Every line in the records below between the one holding "The binder covered" and the one holding "Here is the", inclusive, is to be set down exactly; all other lines are to be left out.
==== DATA TO PROCESS ====
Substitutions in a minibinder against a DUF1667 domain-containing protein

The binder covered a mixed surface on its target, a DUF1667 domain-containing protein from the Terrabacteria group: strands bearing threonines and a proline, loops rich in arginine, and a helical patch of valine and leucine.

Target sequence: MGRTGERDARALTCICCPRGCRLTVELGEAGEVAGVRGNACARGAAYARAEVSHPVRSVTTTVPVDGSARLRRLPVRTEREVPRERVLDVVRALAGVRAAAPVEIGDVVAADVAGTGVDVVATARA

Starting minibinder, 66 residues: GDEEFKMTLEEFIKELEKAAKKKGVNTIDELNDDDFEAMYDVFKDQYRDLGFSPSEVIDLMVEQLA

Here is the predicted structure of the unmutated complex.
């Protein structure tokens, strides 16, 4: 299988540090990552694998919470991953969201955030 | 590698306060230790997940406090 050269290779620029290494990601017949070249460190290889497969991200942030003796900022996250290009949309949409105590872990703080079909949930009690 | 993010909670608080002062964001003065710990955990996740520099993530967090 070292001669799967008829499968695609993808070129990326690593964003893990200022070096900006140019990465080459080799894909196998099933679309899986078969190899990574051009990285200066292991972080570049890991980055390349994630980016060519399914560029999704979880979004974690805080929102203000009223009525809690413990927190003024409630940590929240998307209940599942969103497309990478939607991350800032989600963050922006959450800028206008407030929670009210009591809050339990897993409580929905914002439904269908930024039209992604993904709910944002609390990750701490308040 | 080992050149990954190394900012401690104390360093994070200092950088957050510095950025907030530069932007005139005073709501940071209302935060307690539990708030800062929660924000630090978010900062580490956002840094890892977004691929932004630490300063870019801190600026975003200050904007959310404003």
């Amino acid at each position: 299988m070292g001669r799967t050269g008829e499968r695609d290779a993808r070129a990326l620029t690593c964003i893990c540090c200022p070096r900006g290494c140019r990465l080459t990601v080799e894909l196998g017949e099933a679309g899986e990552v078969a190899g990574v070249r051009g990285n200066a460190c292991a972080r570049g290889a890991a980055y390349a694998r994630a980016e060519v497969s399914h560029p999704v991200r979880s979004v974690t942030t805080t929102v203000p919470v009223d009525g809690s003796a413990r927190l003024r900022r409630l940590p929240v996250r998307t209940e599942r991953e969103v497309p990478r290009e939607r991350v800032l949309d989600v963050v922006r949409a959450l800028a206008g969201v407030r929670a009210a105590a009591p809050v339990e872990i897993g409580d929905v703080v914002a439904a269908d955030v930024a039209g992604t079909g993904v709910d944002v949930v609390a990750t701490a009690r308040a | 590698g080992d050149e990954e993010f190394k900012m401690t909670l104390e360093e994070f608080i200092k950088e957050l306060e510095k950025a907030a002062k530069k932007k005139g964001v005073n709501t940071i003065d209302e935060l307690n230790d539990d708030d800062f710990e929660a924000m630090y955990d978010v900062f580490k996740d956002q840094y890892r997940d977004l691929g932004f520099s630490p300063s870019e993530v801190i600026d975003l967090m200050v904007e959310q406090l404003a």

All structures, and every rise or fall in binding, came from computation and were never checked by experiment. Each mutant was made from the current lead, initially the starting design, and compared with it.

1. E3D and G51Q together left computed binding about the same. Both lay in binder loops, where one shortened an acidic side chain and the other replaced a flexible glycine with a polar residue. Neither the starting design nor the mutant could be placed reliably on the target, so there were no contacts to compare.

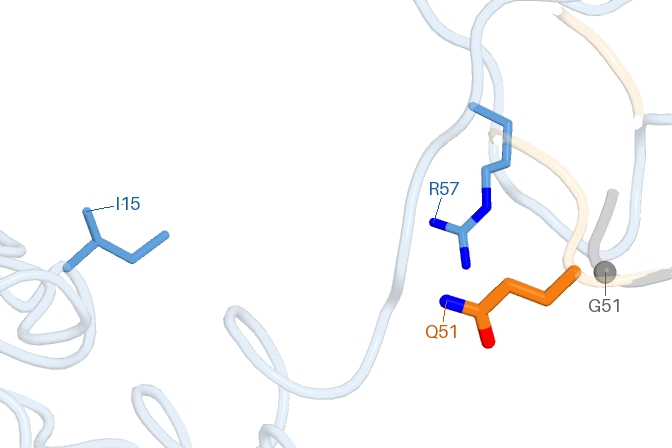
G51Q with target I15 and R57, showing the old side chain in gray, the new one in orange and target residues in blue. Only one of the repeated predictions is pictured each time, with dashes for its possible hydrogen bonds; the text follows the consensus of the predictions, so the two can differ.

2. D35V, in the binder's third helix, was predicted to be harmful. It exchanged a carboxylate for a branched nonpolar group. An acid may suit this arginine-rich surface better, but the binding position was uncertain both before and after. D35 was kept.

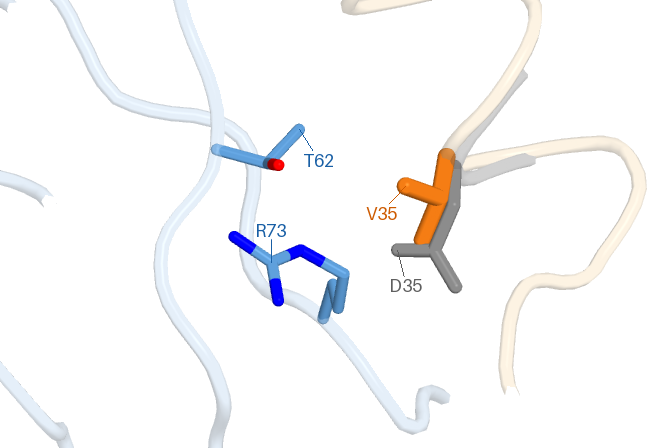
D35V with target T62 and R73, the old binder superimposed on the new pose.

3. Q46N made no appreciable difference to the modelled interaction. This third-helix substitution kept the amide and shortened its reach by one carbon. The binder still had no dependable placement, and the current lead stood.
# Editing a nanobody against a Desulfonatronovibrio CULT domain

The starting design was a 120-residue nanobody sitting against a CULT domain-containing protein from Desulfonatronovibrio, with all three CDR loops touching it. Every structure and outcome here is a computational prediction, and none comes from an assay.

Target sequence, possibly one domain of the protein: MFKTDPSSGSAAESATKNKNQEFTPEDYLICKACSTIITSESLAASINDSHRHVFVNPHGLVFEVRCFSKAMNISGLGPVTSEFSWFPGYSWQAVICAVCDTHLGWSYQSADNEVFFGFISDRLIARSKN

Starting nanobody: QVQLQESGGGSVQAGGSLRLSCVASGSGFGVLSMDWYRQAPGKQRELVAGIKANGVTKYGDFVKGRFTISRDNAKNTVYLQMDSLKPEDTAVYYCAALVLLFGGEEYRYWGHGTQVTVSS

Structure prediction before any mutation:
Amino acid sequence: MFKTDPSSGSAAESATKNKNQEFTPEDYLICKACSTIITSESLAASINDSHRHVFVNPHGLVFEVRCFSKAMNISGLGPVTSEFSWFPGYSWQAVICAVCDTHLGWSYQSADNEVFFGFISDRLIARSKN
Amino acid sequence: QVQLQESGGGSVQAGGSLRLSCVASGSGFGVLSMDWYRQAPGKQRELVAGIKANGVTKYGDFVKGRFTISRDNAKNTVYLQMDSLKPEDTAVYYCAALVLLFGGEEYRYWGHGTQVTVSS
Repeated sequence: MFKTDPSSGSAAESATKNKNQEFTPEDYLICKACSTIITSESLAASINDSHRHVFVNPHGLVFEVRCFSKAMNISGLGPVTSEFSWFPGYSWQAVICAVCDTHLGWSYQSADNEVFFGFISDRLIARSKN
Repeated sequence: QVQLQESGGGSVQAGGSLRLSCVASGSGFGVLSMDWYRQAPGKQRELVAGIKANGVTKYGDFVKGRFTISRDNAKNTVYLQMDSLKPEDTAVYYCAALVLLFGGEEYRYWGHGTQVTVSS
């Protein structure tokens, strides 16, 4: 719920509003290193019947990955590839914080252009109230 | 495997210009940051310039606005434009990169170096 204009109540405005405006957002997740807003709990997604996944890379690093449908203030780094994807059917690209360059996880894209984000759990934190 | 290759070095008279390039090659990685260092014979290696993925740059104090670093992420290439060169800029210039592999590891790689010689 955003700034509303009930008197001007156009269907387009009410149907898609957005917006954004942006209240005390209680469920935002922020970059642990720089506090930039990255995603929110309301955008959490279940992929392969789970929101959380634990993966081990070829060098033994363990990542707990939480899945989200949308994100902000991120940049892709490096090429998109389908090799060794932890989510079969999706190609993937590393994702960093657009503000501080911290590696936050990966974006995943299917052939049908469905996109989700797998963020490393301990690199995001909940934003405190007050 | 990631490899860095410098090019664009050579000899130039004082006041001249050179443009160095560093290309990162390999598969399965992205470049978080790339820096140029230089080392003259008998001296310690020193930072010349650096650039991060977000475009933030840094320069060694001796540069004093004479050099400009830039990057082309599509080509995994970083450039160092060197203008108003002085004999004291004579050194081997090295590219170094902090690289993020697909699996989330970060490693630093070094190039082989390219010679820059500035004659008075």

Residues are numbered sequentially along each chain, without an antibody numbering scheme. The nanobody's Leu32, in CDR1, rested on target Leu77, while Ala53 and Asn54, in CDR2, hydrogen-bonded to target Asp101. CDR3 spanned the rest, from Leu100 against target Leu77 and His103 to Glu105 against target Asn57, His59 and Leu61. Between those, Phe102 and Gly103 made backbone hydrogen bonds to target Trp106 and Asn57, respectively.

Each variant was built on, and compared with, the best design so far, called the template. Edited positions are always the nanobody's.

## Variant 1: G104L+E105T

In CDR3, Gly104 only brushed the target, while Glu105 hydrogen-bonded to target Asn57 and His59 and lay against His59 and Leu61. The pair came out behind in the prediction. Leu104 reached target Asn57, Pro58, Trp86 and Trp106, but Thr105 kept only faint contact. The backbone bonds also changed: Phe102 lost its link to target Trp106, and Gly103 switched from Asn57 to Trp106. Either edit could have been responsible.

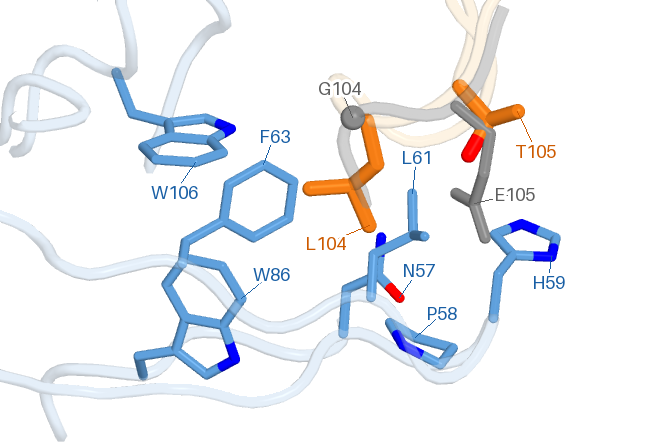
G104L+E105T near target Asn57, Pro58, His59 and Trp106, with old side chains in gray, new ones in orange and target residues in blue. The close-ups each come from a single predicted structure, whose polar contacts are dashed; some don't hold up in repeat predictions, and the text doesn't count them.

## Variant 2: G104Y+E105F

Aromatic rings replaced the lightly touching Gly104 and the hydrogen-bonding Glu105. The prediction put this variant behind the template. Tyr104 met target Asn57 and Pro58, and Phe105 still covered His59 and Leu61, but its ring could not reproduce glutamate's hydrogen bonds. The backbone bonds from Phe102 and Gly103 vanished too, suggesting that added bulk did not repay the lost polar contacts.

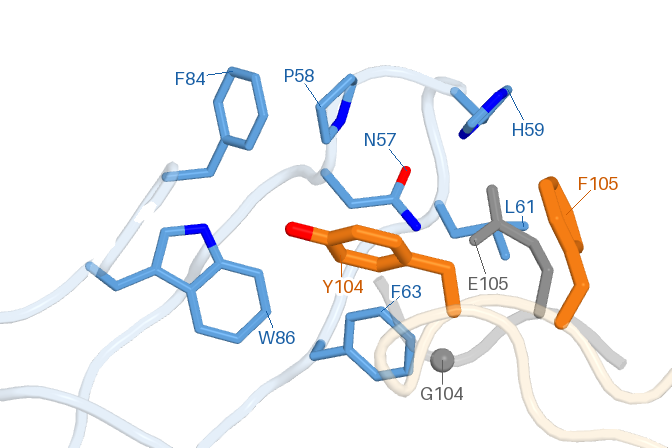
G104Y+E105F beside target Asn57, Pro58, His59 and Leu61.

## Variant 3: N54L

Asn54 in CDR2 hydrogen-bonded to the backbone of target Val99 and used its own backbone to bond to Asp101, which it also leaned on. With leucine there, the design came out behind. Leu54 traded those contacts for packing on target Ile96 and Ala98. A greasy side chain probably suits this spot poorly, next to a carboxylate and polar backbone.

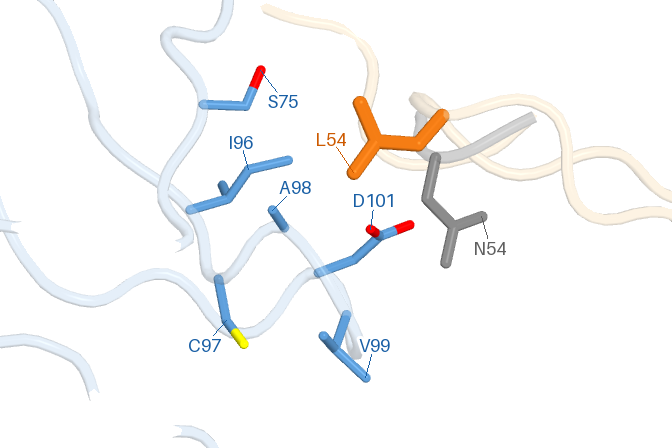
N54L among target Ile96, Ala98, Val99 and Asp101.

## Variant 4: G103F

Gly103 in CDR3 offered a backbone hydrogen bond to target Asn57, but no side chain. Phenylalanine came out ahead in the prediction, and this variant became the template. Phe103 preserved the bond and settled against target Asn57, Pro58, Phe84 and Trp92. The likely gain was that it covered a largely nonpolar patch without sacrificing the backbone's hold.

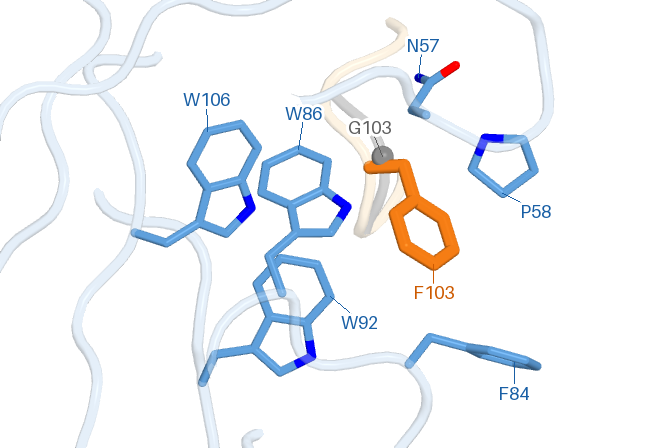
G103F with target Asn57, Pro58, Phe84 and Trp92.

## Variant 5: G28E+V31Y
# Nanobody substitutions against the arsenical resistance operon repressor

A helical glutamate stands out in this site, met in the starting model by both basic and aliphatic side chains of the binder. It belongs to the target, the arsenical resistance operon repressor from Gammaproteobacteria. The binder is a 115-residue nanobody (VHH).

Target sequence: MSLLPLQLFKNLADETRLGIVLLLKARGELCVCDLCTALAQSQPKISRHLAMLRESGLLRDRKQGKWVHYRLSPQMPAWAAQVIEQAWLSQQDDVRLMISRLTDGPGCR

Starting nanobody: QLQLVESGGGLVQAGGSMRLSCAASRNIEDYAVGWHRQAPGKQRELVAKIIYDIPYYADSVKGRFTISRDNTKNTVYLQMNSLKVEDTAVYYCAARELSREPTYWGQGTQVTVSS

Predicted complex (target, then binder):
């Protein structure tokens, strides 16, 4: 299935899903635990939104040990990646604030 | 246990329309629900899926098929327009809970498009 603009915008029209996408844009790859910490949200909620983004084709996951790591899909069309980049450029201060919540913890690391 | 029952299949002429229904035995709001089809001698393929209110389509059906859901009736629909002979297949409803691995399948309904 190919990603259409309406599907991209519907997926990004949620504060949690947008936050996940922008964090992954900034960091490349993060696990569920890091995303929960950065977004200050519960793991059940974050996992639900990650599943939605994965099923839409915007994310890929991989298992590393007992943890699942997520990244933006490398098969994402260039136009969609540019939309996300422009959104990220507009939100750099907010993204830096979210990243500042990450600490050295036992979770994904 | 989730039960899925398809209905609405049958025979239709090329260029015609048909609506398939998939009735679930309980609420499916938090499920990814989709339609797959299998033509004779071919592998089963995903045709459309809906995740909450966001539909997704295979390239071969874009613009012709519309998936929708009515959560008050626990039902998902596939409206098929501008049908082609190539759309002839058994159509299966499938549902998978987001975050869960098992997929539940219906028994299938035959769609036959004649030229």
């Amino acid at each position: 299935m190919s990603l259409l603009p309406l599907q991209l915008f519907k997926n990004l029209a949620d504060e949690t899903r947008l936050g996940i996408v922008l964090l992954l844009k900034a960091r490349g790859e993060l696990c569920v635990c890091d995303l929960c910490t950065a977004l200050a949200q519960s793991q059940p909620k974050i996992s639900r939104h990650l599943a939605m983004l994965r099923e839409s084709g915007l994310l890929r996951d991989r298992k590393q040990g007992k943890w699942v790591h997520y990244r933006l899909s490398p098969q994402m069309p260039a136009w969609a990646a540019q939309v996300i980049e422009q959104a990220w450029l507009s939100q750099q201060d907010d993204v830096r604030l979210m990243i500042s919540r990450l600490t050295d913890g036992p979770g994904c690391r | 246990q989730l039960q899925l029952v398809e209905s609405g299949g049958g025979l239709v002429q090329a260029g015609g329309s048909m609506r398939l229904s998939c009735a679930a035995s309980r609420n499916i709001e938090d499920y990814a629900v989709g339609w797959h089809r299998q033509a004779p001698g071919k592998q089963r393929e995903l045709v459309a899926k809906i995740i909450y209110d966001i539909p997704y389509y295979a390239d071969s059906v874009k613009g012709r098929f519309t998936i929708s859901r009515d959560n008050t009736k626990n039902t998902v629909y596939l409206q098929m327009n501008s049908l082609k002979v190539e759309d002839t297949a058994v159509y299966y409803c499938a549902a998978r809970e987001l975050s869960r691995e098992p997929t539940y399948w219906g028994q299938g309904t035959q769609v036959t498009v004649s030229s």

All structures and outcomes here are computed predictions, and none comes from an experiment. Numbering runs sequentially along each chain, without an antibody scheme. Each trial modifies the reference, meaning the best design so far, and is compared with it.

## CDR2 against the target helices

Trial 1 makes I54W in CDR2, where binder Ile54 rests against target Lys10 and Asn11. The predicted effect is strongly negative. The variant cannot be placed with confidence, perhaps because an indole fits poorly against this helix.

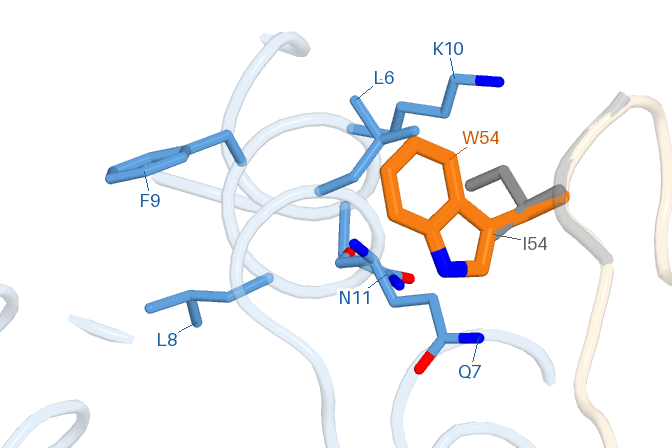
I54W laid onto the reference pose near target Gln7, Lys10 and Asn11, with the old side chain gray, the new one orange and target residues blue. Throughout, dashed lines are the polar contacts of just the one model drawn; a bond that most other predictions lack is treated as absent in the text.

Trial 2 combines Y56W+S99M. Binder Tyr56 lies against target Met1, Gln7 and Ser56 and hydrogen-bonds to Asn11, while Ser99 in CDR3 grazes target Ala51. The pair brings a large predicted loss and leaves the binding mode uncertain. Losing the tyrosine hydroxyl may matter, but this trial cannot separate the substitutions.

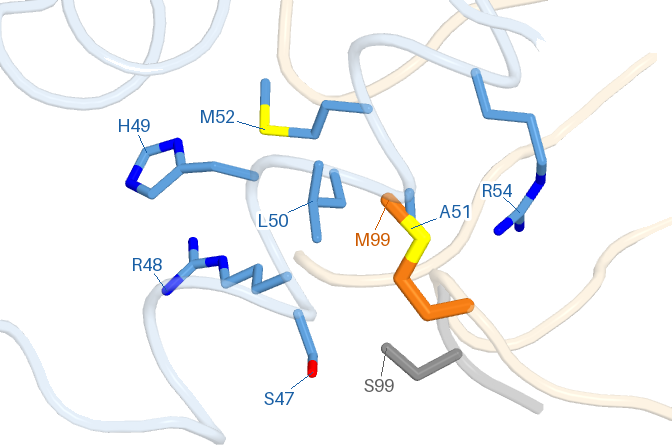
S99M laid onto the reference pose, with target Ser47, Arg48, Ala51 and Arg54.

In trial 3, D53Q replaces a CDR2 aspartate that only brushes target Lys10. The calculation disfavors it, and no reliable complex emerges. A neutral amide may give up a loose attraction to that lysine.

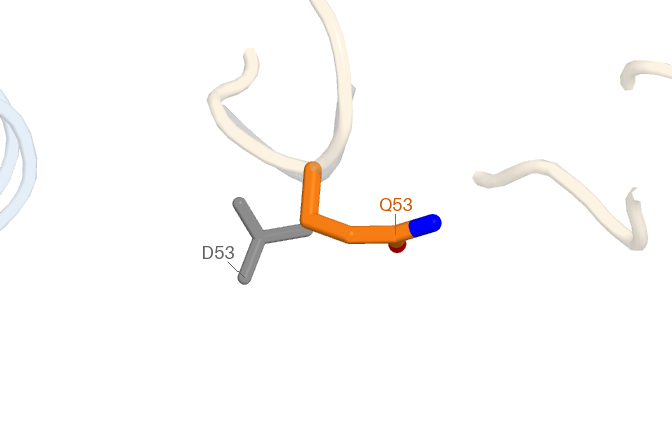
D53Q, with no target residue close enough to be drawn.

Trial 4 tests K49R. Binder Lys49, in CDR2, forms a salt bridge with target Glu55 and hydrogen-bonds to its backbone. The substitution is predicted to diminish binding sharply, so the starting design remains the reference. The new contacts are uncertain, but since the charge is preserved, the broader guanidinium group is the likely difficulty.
====
RESPONSE TO THIS TASK:
The binder covered a mixed surface on its target, a DUF1667 domain-containing protein from the Terrabacteria group: strands bearing threonines and a proline, loops rich in arginine, and a helical patch of valine and leucine.

Target sequence: MGRTGERDARALTCICCPRGCRLTVELGEAGEVAGVRGNACARGAAYARAEVSHPVRSVTTTVPVDGSARLRRLPVRTEREVPRERVLDVVRALAGVRAAAPVEIGDVVAADVAGTGVDVVATARA

Starting minibinder, 66 residues: GDEEFKMTLEEFIKELEKAAKKKGVNTIDELNDDDFEAMYDVFKDQYRDLGFSPSEVIDLMVEQLA

Here is the predicted structure of the unmutated complex.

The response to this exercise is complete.